- The paper models collaborative spectrum sensing in cognitive radio networks as a non-transferable utility coalitional game and proposes a distributed algorithm for secondary users to form coalitions autonomously.
- A key result shows the proposed distributed algorithm reduces the average missing probability per secondary user by up to 86.6% compared to non-cooperative sensing, while maintaining a prescribed false alarm rate.
- Analysis reveals that the size of the self-forming coalitions is explicitly bounded by a derived upper limit, ensuring the benefits of distributed sensing are maintained without excessive false alarms.
Coalitional Games for Distributed Collaborative Spectrum Sensing in Cognitive Radio Networks: An Overview
This paper presents a comprehensive paper on collaborative spectrum sensing in cognitive radio networks with a focus on distributed coalition formation among secondary users (SUs) utilizing coalitional game theory. The research addresses the trade-off between enhancing the probability of detection for primary users (PUs) and minimizing false alarm probabilities in a distributed setting, a challenge that is pivotal when the goal is to efficiently utilize spectrum holes without centralized control.
Core Contributions
The primary contributions of this paper include modeling collaborative spectrum sensing as a non-transferable utility coalitional game and proposing an autonomous, distributed algorithm for coalition formation among SUs.

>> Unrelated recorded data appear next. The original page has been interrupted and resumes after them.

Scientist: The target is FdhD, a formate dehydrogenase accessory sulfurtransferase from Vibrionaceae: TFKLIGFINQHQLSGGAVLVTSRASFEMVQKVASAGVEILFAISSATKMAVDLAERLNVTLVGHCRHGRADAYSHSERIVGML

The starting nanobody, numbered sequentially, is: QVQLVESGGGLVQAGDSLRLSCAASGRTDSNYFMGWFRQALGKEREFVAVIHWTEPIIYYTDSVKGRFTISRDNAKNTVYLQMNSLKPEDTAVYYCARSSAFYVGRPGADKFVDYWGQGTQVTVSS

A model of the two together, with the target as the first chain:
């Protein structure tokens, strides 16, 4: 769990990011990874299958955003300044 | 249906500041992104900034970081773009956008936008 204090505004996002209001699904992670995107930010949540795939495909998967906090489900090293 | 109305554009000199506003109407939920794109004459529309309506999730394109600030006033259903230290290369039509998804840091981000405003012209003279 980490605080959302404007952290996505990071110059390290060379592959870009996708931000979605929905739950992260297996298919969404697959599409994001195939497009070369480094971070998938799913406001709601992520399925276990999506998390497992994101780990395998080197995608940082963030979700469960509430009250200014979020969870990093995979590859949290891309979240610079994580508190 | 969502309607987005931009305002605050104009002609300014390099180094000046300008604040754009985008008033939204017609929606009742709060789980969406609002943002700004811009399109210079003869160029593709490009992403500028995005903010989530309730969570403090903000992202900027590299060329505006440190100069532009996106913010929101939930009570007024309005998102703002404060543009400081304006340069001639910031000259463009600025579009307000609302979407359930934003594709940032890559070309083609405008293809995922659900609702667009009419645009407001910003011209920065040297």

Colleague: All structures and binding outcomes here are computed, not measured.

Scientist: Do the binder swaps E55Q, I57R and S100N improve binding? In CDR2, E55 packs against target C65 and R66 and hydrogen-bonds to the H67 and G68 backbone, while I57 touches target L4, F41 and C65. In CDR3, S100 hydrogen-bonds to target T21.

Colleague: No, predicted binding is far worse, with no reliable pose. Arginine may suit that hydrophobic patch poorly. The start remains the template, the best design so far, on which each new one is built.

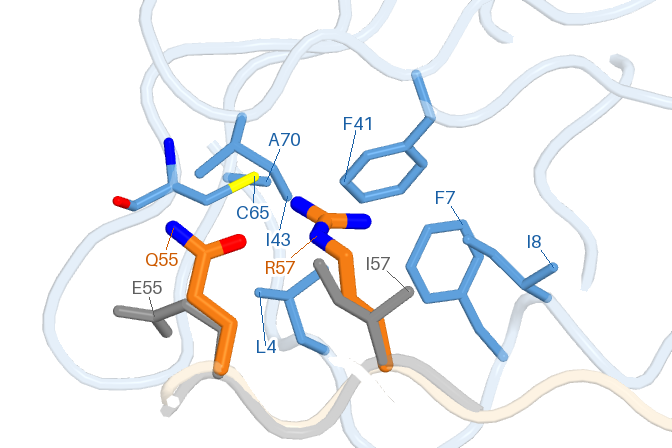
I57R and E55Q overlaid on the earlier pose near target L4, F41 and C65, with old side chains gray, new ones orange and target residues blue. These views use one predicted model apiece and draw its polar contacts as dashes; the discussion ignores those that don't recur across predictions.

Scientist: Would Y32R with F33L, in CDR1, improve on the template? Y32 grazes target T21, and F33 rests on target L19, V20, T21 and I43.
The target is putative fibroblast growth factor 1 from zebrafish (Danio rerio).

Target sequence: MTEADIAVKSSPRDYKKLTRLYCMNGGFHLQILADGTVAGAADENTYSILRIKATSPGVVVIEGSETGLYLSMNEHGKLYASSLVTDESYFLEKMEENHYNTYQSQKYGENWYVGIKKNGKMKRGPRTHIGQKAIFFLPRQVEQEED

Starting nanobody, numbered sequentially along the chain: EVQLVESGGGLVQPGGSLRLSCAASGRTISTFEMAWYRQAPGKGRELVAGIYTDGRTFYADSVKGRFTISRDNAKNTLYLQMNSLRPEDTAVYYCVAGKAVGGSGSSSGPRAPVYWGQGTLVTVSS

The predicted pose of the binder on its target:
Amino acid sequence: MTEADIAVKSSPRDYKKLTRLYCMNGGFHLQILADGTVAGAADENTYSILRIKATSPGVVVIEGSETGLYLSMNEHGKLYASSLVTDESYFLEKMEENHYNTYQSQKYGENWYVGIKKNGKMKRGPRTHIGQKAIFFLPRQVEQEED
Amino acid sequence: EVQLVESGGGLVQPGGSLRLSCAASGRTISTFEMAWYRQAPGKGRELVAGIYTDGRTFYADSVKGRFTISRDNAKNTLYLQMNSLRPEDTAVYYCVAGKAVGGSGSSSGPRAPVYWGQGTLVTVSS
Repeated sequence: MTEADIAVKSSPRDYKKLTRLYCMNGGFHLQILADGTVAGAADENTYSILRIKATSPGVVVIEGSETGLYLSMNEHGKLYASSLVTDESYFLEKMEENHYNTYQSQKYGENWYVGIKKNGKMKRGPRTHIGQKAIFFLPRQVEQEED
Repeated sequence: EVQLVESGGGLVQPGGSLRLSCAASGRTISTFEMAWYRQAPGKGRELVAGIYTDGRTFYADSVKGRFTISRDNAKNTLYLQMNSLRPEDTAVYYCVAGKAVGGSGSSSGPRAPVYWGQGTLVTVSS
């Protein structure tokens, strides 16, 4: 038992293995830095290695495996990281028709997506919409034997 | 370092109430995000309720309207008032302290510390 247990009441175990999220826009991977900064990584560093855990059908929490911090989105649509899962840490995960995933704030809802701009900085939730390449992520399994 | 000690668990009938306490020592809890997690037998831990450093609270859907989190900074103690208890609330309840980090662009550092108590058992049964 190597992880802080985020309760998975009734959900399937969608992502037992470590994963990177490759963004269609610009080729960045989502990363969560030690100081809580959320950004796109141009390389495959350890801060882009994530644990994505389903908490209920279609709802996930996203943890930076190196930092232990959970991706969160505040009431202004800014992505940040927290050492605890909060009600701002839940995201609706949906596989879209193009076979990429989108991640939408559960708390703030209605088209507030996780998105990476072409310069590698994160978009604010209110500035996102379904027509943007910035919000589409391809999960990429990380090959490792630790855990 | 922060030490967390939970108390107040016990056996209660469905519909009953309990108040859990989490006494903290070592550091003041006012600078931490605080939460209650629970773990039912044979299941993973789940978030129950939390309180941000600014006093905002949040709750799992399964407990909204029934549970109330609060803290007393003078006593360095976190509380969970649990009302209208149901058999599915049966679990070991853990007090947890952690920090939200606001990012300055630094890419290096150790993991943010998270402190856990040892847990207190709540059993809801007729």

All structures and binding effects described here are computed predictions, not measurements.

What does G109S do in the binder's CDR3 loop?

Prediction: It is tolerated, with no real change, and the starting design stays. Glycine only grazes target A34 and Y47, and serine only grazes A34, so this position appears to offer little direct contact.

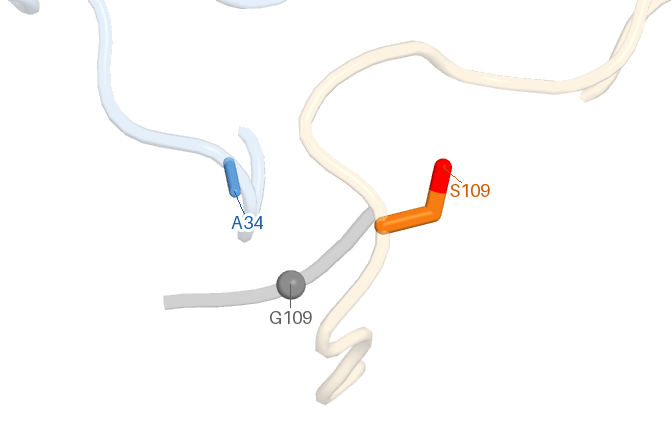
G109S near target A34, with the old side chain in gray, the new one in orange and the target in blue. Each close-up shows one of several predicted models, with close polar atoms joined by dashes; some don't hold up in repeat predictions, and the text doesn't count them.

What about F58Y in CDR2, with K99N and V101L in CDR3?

The game-theoretic approach ensures that SUs can self-organize into coalitions without centralized coordination, thereby overcoming the overhead and complexity often associated with centralized solutions.
The authors approach this problem by introducing a utility function that considers both the benefit of increased detection probability and the cost incurred by false alarms. The game is shown to not always result in a grand coalition due to the inherent costs associated with increased false alarms, leading to the formation of multiple independent disjoint coalitions.
Key Results and Analysis
A notable outcome from the simulation results is that the proposed algorithm can reduce the average missing probability per SU by up to 86.6% compared to the non-cooperative scenario, maintaining a prescribed level of false alarm probability. This dramatic reduction underscores the potential efficiency gains achievable through distributed cooperation.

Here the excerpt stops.